LA LITERATURA POLICIACA EN LA MIRA DE UN CHILENO
por Milton Fornaro
Montevideo, Mayo 2004


Bartolomé Leal (Santiago de Chile, 1946) es autor de dos novelas policiacas: Linchamiento de negro (1994) y Morir en La Paz (2003), recientemente distribuida en Uruguay. Firmando como Mauro Yberra comparte con otro autor chileno la paternidad de los hermanos Menie, circunstanciales detectives y protagonistas de tres novelas escritas a cuatro manos: La que murió en Papudo (1993), ¡Mataron al Don Juan de Cachagua! (1999) y Ahumada Blues (2002). Esta entrevista es el resultado de varios correos electrónicos que burlaron la muralla de la cordillera de los Andes.

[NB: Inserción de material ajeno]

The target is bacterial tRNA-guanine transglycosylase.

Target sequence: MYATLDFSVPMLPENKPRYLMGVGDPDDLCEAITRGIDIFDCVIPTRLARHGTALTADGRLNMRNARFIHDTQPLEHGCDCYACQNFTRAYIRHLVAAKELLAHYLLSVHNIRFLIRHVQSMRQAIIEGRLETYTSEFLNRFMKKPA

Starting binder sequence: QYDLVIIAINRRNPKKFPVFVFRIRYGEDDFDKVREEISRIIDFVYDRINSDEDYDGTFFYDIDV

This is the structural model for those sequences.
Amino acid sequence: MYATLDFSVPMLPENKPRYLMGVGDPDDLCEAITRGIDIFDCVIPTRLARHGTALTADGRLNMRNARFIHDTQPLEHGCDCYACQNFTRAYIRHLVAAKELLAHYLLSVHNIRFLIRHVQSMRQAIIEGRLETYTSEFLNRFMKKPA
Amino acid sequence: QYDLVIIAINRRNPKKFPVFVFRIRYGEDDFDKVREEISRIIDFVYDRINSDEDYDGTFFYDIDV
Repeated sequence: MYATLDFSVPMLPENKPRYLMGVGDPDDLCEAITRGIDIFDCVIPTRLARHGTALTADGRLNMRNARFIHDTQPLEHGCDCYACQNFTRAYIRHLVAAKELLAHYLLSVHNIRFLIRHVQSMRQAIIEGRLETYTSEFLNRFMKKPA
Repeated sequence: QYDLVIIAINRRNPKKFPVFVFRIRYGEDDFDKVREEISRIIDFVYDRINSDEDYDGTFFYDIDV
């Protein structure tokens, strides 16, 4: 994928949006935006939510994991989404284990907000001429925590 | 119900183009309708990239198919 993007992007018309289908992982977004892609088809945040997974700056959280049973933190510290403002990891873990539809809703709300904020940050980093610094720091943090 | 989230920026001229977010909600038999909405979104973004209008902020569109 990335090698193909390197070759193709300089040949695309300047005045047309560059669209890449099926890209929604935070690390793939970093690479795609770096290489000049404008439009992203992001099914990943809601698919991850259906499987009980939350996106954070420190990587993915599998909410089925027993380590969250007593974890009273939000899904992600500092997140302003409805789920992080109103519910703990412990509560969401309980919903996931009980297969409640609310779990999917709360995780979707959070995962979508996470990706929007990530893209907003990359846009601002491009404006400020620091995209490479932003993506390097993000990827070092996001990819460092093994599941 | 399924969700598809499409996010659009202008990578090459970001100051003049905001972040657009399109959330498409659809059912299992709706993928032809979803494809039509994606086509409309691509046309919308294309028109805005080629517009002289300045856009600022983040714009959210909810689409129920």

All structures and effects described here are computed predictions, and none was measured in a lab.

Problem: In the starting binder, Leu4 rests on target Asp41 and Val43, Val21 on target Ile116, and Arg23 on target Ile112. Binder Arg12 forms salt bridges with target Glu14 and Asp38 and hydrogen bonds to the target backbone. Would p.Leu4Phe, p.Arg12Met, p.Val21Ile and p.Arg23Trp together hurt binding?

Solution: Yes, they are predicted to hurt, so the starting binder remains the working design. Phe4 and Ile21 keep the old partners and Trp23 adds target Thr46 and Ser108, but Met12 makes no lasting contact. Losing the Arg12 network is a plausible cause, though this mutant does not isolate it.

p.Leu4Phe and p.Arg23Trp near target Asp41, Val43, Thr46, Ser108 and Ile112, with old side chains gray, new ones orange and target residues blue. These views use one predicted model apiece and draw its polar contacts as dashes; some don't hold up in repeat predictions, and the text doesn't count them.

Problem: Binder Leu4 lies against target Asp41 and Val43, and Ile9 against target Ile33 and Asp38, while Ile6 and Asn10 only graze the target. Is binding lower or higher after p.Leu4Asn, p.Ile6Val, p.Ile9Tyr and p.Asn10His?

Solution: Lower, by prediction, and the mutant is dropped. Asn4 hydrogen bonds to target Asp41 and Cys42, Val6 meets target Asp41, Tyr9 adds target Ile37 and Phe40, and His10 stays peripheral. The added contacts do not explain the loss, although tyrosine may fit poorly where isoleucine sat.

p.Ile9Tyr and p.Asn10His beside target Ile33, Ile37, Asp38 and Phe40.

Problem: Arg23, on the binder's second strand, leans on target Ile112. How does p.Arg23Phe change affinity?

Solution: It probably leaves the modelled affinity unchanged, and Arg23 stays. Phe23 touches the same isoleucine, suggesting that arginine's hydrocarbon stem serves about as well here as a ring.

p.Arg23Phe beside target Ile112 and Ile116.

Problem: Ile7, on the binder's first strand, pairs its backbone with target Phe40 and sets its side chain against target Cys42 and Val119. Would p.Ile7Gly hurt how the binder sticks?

En los últimos cuarenta años un número creciente de escritores latinoamericanos ha incursionado en el género policiaco. Más allá de ese hecho ¿cree que existan rasgos comunes propios que permitan hablar de una literatura policiaca latinoamericana?


La verdad es que tengo mis dudas de si existe una literatura policiaca latinoamericana. El policiaco es un género esencialmente anglosajón (británico y yanqui), que se produce como tal, sin ambigüedades; y que ha logrado expresiones no demasiado amplias aunque valiosas en otros países. Así, como bien sabemos los lectores del género, existen grandes autores franceses, españoles, suecos, rusos; e italianos, por cierto (Scerbanenco, Sciascia, Camilleri), más uno que otro holandés, belga, suizo, alemán o australiano. Ahora, también hay latinoamericanos que cultivan el género, algunos muy buenos. Creo que en ciertos medios se asocia autor latinoamericano con autor de izquierda, progresista, lo que ha hecho nacer la ilusión de que existiría una literatura policiaca “social” por estos lados. Puede ser, pero la calificación, por honrosa que sea, no ayuda mucho. Los autores revolucionarios no necesitan del género, si es que quieren usar la narrativa para remecer conciencias o hacer temblar al burgués. Me parece que el género se ha hecho global, cada vez más es un vehículo de comunicación entre territorios y culturas diferentes y en este sentido es un espejo de lo latinoamericano que se valoriza. Pasaron los tiempos en que al-gunos de nuestros autores ambientaban sus novelas de enigma en Londres o Nueva York.
Ahora, pienso que más que grandes autores latinoamericanos hay algunos libros magníficos. Pocos autores se han metido a fondo en el género en América Latina, con la creación de un sabueso señero, más esa mezcla de cantidad y calidad que es una de sus marcas. Esto ha ocurrido desde Conan Doyle y Simenon, a Van De We-tering y James Ellroy, pasando por Vázquez Montalbán y los demás. ¿Quién ha apuntado tan alto en América Latina? Pocos. Uno de ellos es mi compatriota Ra-món Díaz Eterovic, que se ha mandado nueve novelas con el mismo protagonista, el detective Heredia. Hay que tener oficio y pasión para embarcarse en tamaña tarea. Otros autores notables (y tiro nombres al calor de la memoria) como Rubem Fonseca, Paco Ignacio Taibo II, Juan Recacoechea o los cubanos, han dado algunas obras magistrales pero no son los autores tenaces de una serie.